Sulpicia was also the author of a poem on conjugal affection which is

most highly commended by Martial; but unfortunately it has been lost.

Indeed, from the reference in the beginning of her satire to her

"thousand sportive effusions," we gather that she was a prolific writer

and that all her poetry was not of the philosophic or didactic kind.

With this brief reference to Sulpicia, our account of woman's creative

participation in Roman literature must end for want of material. The

real part which the women of the Roman world played in the formation of

the literature of their time must be sought rather in the view which the

authors present of their character and the inspiration which the poets

drew from their love and friendship. That is to say, we meet the Roman

woman in the poetic art of her nation as the model and also as the

motive, but not as the artist. But it is very essential that we should

give attention to both these phases of feminine life.

Hitherto we have

dealt only with historic personages, and those of the highest class; to

obtain a complete view of the Roman woman, it is necessary to see her in

that broader light in which she is sketched by the makers of other

literature than history. And in order that our attention may not be

confined to the women of one class, we must take notice of those ladies

of whom the poets sing and to whom they address their effusions.

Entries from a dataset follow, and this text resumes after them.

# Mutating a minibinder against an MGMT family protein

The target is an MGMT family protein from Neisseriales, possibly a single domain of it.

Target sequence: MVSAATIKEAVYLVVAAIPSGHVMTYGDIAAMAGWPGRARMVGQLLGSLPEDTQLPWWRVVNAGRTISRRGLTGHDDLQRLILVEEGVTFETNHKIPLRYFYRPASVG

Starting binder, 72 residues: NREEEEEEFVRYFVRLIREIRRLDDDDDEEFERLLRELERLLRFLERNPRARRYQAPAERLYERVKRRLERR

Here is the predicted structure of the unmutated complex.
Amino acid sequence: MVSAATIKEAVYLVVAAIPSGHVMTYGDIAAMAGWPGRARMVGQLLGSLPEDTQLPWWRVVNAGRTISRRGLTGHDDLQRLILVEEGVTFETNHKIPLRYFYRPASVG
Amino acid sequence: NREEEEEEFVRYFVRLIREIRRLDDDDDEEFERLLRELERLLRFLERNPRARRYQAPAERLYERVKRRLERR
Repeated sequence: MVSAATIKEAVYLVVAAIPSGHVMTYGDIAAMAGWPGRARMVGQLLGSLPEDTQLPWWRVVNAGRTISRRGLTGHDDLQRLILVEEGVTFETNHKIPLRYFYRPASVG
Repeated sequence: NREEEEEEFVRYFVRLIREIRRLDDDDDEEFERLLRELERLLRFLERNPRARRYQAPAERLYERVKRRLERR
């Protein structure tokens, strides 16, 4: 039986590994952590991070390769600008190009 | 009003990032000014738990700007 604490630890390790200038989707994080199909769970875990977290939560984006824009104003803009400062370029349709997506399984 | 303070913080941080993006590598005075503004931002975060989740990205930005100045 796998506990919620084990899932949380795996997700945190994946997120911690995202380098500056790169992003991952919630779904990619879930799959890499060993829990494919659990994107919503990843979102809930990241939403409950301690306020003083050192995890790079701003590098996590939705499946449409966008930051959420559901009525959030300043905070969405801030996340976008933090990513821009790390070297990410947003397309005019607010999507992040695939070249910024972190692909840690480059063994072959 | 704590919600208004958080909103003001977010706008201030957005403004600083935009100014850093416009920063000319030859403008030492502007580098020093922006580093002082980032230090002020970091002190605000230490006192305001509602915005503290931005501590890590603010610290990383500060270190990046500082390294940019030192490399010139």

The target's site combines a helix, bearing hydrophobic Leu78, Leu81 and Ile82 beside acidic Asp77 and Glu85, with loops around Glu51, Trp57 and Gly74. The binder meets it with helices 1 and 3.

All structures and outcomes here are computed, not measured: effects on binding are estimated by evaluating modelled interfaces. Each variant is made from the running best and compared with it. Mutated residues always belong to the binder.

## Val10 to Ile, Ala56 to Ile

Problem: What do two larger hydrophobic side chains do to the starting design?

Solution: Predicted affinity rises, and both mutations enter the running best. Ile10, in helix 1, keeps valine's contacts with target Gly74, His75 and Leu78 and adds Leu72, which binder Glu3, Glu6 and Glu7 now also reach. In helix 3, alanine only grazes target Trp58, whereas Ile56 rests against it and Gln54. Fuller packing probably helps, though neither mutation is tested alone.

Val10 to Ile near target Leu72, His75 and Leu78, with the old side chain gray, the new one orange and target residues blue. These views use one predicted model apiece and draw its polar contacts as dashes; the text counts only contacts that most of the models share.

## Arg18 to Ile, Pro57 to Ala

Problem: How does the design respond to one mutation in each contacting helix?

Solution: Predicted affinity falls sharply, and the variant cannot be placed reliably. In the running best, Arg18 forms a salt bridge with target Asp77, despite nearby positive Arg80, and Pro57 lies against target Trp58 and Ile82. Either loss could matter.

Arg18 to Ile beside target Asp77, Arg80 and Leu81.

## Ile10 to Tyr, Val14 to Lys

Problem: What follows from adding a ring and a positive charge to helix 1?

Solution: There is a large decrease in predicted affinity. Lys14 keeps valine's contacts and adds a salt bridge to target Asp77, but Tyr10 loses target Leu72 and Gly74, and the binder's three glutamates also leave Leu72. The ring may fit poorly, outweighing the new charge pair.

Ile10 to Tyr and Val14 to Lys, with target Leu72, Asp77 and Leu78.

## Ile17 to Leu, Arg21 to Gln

First let us consider the woman drawn by Roman creative art. In her

image, as it is portrayed in literature, we see the real person of flesh

and blood, as she appeared to the literary artists.

Virgil says: "Woman

is a fickle and ever changeable creature;" and yet he must have found in

the women of his time the qualities with which he endowed Queen Dido.

She is a Roman woman, because she is the creation of a Roman. She is an

ideal queen; yet one who governs her kingdom in the same manner in which

a noble matron presided over the activities of her household,

"dispensing justice and laws to her subjects" from the middle room, or

atrium, of the temple, and "in equal portions distributing their tasks

or settling them by lot." Furthermore, she is a true woman. She is the

sole contribution of Roman poetry to that gallery of imaginary men and

women who, having their existence only in literature, are immortal

because they faithfully represent the real. In Dido, Virgil, though he

calls her a Sidonian, shows how a woman of pagan Rome could love; and

how, her heart being broken and her pride injured by rejection, she

could die in the high-spirited manner peculiar to her prideful race.

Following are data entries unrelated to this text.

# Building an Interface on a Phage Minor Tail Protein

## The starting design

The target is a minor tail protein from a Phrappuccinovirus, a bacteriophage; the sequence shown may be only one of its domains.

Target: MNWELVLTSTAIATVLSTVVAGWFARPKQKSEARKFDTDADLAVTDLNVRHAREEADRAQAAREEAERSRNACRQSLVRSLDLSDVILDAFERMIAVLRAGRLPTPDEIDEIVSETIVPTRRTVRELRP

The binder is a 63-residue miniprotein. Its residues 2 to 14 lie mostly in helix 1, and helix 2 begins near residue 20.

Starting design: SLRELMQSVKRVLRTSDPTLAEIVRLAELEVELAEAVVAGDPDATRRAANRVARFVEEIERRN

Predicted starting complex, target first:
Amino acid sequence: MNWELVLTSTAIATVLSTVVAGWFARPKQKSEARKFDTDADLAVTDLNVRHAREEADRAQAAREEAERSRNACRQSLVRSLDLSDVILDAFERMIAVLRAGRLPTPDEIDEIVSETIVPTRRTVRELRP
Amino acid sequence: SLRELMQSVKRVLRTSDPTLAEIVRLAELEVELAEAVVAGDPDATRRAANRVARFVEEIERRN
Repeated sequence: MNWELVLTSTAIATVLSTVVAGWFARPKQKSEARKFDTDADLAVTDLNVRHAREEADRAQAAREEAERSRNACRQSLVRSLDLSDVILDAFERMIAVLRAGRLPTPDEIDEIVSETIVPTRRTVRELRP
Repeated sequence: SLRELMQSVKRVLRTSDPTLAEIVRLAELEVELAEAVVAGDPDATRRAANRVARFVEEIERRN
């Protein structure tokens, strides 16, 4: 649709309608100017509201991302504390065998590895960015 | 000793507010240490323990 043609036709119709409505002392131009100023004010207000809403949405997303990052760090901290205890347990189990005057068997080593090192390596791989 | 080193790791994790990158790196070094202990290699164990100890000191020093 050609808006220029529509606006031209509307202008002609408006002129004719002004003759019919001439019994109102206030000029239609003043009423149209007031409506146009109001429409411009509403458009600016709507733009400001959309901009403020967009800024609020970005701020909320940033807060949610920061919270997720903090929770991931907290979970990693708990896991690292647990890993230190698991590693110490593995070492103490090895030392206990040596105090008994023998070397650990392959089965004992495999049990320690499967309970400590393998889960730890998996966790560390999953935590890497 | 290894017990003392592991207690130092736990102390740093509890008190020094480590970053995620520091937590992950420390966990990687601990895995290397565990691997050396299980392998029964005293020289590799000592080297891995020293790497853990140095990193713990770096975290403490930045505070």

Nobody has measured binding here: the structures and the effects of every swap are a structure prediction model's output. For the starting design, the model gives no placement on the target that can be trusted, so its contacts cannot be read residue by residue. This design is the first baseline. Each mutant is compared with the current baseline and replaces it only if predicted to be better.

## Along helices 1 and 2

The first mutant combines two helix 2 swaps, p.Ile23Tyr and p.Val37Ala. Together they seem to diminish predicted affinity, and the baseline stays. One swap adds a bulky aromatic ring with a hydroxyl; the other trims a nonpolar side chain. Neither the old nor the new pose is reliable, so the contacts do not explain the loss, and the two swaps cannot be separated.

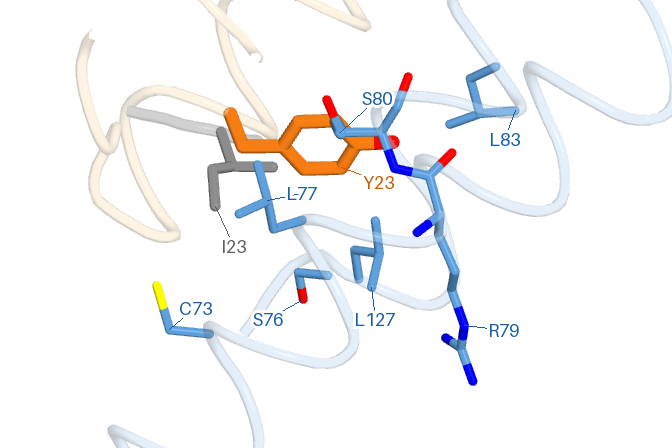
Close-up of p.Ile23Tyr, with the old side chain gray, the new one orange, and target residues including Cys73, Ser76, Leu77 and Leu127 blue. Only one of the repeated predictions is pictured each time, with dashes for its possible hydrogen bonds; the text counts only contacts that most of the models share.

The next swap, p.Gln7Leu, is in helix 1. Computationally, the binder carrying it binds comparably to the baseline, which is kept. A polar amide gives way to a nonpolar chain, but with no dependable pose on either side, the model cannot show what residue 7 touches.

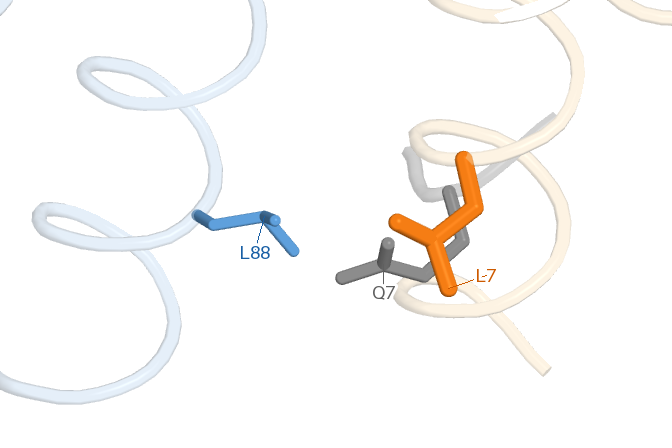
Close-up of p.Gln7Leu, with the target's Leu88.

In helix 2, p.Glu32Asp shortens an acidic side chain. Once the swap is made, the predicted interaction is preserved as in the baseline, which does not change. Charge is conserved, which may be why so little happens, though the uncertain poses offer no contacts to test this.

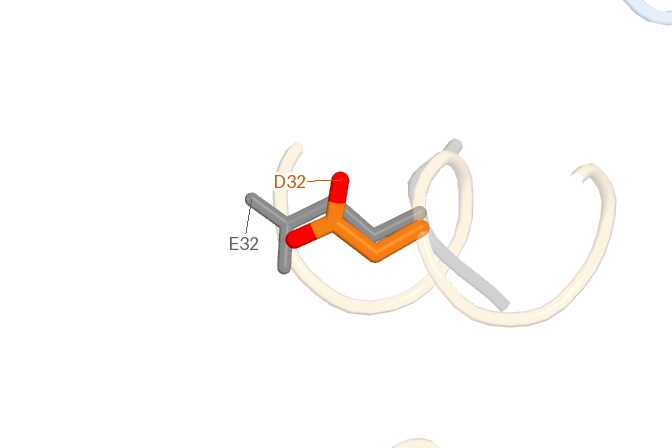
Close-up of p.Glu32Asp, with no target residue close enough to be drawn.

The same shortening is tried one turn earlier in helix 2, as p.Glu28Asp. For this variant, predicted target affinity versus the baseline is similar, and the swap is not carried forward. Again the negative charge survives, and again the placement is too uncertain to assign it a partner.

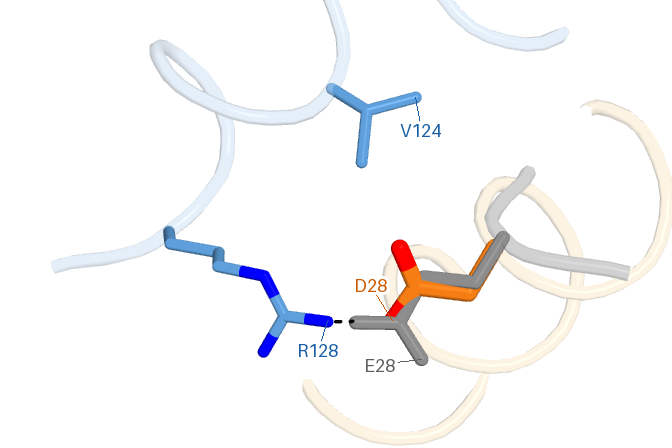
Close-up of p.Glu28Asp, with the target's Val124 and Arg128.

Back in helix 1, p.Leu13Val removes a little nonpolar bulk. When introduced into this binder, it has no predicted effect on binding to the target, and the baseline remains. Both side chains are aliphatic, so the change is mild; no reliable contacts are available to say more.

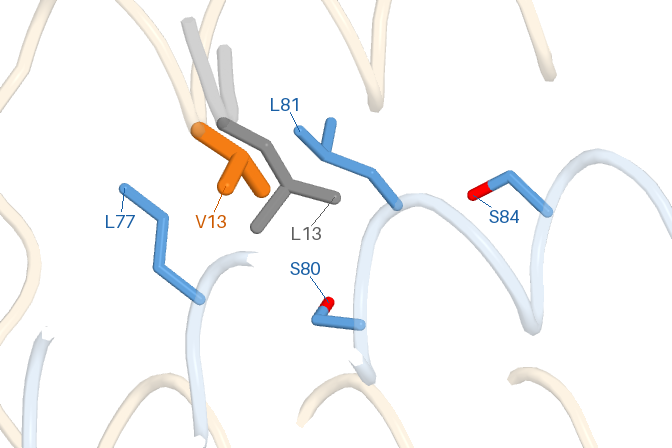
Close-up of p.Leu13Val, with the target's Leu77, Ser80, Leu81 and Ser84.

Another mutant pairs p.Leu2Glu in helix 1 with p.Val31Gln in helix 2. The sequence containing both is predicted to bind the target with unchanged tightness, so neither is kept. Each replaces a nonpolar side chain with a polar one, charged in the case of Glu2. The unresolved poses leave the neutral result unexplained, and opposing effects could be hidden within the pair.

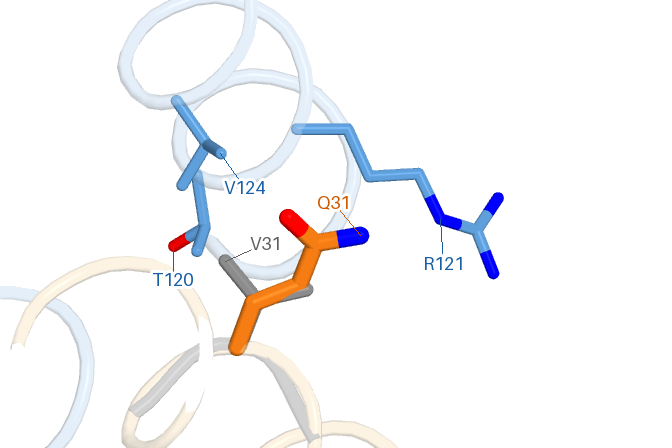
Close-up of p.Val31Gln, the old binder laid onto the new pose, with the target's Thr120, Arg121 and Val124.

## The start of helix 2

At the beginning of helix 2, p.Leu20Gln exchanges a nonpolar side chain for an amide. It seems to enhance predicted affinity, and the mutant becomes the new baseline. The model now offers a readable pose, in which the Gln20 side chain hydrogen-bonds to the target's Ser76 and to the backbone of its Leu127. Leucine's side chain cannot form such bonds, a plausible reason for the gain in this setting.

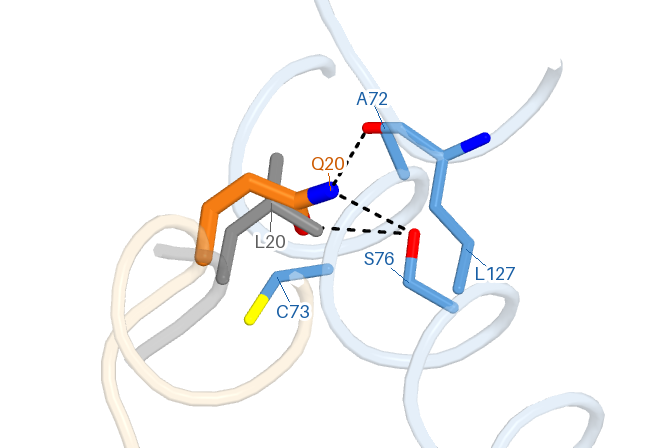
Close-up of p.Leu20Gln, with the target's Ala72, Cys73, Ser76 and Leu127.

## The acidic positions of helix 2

But in all Latin poesy there is no other character such as Dido. When we

turn to Plautus and Terence, we learn a great deal about women, but we

encounter none that live and move and have a being.

These authors did

not lay their scenes in the houses of the patricians or in the seats of

the mighty; they show us a class of women that we have not hitherto met.

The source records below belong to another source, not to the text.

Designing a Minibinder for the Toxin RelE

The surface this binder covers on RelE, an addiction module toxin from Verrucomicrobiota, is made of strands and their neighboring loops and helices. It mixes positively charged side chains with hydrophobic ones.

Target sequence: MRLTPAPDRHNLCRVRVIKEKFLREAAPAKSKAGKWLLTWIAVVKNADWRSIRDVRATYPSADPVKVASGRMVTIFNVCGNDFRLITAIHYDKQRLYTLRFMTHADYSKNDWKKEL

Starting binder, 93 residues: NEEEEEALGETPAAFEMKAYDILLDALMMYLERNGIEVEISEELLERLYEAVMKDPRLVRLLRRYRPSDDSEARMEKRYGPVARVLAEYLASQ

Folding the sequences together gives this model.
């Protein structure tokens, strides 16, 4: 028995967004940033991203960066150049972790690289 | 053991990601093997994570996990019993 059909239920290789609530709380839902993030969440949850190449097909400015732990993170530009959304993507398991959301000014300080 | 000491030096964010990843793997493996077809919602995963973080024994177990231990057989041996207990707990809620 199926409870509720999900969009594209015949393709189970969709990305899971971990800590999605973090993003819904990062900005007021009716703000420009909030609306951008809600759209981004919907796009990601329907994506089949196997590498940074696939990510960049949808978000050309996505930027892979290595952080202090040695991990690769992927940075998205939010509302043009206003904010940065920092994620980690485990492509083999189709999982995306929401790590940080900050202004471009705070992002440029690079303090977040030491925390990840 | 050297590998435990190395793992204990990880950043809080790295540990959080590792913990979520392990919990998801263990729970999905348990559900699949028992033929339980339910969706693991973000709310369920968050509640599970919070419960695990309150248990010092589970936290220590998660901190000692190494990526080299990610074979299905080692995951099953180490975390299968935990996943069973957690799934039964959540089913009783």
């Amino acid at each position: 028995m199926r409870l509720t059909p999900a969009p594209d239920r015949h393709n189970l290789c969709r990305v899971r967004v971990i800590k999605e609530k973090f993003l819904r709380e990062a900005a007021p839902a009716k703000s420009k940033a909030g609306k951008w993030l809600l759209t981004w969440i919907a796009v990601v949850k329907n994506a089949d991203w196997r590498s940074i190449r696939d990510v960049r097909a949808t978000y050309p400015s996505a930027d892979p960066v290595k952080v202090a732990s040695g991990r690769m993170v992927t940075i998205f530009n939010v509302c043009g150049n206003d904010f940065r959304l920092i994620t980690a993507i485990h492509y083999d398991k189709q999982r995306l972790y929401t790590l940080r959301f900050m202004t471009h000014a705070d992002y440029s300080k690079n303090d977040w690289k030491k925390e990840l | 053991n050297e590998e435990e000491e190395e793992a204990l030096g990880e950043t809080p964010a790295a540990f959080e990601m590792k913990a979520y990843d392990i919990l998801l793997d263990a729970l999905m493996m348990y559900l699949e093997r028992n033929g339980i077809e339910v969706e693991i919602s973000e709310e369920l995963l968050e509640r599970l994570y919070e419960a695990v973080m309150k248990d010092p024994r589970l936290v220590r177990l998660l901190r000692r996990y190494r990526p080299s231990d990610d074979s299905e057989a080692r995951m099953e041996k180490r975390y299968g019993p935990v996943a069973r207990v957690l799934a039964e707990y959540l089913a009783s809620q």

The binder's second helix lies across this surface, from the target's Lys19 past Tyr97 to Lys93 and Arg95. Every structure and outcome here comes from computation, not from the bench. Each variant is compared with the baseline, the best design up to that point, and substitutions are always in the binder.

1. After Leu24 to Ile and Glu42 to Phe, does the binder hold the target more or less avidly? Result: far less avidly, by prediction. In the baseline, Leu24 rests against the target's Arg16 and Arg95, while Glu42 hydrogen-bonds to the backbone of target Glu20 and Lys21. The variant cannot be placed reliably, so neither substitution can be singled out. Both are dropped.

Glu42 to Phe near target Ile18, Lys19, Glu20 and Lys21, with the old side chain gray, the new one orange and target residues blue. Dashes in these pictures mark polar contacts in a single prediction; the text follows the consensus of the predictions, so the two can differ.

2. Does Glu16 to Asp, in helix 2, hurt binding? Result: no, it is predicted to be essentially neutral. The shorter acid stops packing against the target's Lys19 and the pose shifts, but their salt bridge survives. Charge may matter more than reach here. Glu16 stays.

Having studied the highest, we now turn to the lowest stratum of Roman

society. We are introduced to a class of people who traffic in female

beauty; and much insight is gained into that laxity of morals which was

countenanced both by the laws and customs of ancient Rome. Here we are

informed of the multitude of girls who were carefully trained and

educated, both in mind and person, that they might make profit for their

owners by the prostitution of their charms. We meet these girls as they

are being sent to school in order that, at the same time, their

intellects may be developed and their commercial value enhanced. In

these plays, we are shown the women of the brothel; and we are less

astounded at the greatness of their number than we are at the

complacency with which their existence was tolerated in Roman society.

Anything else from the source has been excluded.